Steps used in deriving test cases using this technique are:

  1. Division of specification:
    Since it is difficult to work with cause-effect graphs of large specifications as they are complex, the specifications are divided into small workable pieces and then converted into cause-effect graphs separately.

  2. Identification of cause and effects:
    This involves identifying the causes(distinct input conditions) and effects(output conditions) in the specification.



  3. Transforming the specifications into a cause-effect graph:
    The causes and effects are linked together using Boolean expressions to obtain a cause-effect graph. Constraints are also added between causes and effects if possible.

  4. Conversion into decision table:
    The cause-effect graph is then converted into a limited entry decision table. If you’re not aware of the concept of decision tables, check out this link.

  5. Deriving test cases:
    Each column of the decision-table is converted into a test case.

Basic Notations used in Cause-effect graph:
Here c represents cause and e represents effect.

The following notations are always used between a cause and an effect:

  1. Identity Function: if c is 1, then e is 1. Else e is 0.

  2. NOT Function: if c is 1, then e is 0. Else e is 1.

  3. OR Function: if c1 or c2 or c3 is 1, then e is 1. Else e is 0.



  4. AND Function: if both c1 and c2 and c3 is 1, then e is 1. Else e is 0.
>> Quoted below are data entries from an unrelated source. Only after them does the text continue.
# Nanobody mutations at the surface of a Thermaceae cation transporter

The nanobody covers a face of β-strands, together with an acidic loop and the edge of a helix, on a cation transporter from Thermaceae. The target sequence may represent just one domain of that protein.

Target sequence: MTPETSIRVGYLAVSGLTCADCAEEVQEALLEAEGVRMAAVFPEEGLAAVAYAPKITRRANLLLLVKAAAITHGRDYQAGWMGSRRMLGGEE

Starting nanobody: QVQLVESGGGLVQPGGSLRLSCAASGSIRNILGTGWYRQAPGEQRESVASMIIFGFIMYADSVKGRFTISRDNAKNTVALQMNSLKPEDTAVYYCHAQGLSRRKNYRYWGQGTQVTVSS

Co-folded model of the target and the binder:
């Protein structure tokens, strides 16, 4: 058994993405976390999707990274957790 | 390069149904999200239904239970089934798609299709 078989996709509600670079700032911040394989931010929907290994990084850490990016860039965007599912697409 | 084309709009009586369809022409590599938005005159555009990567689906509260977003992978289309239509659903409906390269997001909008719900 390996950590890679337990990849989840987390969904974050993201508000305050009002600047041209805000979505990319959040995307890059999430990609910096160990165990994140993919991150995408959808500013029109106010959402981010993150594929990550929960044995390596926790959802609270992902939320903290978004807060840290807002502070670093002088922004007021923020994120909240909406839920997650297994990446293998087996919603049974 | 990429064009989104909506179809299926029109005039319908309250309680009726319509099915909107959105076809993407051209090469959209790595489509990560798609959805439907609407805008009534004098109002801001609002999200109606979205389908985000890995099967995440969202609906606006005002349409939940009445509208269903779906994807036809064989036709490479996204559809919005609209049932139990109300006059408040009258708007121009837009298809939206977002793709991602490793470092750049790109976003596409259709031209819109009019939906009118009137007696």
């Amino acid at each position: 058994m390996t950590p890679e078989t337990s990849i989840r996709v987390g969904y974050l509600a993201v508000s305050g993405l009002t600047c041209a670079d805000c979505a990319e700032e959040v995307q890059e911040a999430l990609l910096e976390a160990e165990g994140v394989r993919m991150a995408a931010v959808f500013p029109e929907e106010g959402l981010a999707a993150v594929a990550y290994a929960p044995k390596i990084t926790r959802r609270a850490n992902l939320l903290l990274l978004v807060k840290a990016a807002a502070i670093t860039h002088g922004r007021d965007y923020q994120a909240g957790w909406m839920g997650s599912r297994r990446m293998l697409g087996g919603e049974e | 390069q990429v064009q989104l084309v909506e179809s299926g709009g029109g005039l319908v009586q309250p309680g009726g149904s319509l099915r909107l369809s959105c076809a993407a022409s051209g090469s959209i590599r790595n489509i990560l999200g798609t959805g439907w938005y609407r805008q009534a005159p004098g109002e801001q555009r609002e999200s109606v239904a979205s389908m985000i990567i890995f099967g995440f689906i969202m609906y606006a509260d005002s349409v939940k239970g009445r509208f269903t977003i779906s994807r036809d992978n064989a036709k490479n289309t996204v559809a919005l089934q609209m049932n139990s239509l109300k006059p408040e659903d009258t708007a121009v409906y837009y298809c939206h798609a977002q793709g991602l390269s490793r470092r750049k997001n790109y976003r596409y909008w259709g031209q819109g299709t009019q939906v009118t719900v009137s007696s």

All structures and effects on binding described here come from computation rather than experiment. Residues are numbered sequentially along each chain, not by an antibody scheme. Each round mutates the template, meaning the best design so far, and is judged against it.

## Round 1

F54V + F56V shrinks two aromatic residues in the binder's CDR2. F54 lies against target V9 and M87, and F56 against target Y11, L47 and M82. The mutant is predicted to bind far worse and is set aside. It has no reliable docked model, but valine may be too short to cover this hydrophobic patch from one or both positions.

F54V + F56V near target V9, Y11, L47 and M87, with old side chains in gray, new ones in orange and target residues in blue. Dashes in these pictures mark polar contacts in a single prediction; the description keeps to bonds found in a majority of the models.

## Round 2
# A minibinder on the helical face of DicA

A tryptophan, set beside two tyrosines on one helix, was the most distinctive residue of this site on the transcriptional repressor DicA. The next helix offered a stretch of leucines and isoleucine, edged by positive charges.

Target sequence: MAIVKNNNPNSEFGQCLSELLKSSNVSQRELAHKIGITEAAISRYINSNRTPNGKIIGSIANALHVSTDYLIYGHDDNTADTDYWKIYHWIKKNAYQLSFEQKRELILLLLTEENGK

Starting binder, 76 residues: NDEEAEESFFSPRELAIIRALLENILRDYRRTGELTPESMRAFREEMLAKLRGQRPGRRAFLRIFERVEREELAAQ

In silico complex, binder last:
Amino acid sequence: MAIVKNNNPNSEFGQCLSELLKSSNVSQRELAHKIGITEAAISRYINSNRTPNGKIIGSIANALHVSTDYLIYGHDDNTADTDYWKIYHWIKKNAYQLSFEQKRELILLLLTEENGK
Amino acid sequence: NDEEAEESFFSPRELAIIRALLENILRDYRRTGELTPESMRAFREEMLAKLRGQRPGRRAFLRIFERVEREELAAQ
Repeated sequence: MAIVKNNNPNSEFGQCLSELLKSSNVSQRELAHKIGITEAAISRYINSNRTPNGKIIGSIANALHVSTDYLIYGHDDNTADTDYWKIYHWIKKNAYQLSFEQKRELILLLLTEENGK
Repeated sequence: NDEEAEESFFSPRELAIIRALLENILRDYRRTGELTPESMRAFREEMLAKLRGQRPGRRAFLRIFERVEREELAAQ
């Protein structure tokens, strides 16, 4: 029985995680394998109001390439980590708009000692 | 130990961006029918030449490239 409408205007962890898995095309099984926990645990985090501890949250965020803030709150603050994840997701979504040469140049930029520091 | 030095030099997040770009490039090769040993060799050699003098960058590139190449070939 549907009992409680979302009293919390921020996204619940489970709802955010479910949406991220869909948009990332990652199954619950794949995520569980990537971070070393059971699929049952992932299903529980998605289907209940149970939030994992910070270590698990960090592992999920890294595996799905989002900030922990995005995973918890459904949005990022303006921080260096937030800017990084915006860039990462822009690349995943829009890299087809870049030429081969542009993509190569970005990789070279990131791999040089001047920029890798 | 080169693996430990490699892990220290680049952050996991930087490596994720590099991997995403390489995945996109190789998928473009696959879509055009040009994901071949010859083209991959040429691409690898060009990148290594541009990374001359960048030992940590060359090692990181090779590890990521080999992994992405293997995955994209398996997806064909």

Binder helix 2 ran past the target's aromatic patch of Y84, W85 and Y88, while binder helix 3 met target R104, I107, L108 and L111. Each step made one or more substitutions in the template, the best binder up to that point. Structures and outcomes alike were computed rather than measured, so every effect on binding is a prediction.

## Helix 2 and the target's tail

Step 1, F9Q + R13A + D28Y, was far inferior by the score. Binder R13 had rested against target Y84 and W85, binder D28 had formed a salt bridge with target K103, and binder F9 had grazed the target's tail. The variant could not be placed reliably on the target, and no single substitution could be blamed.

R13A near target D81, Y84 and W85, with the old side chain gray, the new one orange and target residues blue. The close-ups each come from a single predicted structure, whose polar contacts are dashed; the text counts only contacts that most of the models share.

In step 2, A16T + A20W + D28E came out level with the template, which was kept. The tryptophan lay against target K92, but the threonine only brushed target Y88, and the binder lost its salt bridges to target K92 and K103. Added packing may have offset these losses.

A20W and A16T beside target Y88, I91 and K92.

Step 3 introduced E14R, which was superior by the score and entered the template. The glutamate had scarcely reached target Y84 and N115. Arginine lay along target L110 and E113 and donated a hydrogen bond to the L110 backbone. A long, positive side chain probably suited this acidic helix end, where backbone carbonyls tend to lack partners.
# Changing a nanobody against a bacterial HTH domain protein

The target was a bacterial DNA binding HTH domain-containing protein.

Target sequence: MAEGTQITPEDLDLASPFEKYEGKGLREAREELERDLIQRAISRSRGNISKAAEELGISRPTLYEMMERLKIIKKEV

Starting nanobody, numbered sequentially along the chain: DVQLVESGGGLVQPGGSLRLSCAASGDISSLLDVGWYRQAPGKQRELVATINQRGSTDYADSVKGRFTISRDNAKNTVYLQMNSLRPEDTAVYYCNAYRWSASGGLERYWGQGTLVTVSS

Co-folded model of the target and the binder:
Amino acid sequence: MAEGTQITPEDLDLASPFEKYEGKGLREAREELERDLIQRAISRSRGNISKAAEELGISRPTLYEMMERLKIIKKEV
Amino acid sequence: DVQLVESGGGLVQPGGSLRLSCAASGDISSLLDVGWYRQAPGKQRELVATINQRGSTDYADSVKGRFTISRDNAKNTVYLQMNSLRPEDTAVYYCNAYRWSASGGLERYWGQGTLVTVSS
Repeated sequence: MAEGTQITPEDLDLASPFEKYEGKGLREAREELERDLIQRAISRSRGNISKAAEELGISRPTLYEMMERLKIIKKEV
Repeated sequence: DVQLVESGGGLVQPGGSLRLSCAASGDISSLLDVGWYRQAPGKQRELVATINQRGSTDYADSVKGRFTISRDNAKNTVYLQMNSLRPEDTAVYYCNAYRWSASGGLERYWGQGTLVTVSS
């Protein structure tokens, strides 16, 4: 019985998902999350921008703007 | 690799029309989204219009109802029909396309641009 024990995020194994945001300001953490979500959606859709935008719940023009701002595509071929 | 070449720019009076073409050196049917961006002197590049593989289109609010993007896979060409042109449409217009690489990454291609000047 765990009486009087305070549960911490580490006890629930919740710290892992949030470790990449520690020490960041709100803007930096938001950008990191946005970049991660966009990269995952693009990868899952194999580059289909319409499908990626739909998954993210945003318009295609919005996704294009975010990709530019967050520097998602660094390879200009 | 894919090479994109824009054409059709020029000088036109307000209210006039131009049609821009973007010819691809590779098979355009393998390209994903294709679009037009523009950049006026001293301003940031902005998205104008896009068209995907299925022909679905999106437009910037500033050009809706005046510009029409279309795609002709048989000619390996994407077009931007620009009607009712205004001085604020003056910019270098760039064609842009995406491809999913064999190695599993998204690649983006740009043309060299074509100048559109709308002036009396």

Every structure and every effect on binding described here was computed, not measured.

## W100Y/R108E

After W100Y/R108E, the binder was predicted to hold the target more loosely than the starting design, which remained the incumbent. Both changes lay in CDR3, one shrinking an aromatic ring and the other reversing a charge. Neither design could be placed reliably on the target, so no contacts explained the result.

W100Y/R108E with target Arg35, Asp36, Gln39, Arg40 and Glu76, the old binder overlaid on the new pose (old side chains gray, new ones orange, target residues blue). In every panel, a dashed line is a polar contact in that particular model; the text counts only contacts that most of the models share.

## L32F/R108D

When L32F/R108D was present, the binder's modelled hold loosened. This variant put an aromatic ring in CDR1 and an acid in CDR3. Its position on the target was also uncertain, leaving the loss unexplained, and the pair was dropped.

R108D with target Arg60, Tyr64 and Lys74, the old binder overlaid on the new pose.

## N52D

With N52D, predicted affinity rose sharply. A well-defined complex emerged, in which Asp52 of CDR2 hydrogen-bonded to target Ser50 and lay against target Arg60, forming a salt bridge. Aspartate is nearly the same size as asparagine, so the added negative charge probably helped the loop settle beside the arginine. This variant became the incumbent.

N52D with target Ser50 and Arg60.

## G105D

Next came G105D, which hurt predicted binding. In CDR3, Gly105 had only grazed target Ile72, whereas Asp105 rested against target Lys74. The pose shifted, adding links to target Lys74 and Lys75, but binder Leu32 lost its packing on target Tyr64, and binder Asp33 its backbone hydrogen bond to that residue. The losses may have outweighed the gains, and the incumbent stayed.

To represent some impossible combinations of causes or impossible combinations of effects, constraints are used. The following constraints are used in cause-effect graphs:

  1. Exclusive constraint or E-constraint: This constraint exists between causes. It states that either c1 or c2 can be 1, i.e., c1 and c2 cannot be 1 simultaneously.

  2. Inclusive constraint or I-constraint: This constraint exists between causes. It states that atleast one of c1, c2 and c3 must always be 1, i.e., c1, c2 and c3 cannot be 0 simultaneously.

  3. One and Only One constraint or O-constraint: This constraint exists between causes. It states that one and only one of c1 and c2 must be 1.

  4. Requires constraint or R-constraint: This constraint exists between causes. It states that for c1 to be 1, c2 must be 1. It is impossible for c1 to be 1 and c2 to be 0.

  5. Mask constraint or M-constraint: This constraint exists between effects. It states that if effect e1 is 1, the effect e2 is forced to be 0.